◆ **Given information**:
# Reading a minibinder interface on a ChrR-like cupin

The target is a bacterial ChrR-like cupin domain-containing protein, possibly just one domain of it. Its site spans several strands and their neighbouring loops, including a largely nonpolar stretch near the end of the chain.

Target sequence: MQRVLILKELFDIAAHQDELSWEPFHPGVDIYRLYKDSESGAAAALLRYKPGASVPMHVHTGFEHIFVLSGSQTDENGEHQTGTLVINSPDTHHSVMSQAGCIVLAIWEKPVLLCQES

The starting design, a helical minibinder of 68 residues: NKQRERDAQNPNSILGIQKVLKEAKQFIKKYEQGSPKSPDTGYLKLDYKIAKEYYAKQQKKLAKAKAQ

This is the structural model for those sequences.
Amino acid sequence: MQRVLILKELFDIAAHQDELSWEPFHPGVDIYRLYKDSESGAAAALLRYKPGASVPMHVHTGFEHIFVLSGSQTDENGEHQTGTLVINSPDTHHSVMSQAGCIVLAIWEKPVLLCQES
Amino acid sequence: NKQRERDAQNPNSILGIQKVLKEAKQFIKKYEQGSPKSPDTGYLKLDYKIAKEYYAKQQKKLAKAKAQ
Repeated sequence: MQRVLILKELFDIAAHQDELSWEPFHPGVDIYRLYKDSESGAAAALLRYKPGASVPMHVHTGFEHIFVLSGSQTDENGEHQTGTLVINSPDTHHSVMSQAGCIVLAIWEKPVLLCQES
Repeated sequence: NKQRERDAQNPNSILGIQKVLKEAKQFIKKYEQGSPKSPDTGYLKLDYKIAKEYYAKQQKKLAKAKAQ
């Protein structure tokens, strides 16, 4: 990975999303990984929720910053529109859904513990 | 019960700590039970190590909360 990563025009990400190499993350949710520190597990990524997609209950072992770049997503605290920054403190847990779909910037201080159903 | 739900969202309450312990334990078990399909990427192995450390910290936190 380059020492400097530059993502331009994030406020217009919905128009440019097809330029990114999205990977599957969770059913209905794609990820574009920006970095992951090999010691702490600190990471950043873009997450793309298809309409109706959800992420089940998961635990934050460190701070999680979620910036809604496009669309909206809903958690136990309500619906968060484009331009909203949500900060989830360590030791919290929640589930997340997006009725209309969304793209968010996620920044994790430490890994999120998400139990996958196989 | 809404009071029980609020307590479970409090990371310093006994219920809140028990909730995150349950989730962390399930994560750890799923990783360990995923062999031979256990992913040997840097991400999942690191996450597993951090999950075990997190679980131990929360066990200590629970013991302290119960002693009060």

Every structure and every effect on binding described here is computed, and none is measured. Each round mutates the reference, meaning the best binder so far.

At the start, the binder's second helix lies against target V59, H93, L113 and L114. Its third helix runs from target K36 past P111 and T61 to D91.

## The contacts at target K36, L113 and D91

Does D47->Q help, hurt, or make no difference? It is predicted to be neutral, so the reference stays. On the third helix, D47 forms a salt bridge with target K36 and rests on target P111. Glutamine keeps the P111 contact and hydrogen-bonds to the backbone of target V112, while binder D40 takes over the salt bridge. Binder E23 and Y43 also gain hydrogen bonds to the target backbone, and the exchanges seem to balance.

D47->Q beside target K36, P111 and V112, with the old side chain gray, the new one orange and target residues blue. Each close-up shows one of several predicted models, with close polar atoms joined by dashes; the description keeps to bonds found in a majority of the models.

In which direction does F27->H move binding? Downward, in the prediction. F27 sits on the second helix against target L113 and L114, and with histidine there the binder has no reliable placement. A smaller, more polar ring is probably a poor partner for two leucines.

◆ **Exercise aim**: Within the listing above, extract exactly the lines from the line with "At the start, the" to the line with "## The contacts at target K36, L113 and D91", the two named lines included, and no others.

◆ **Answer box**:
At the start, the binder's second helix lies against target V59, H93, L113 and L114. Its third helix runs from target K36 past P111 and T61 to D91.

## The contacts at target K36, L113 and D91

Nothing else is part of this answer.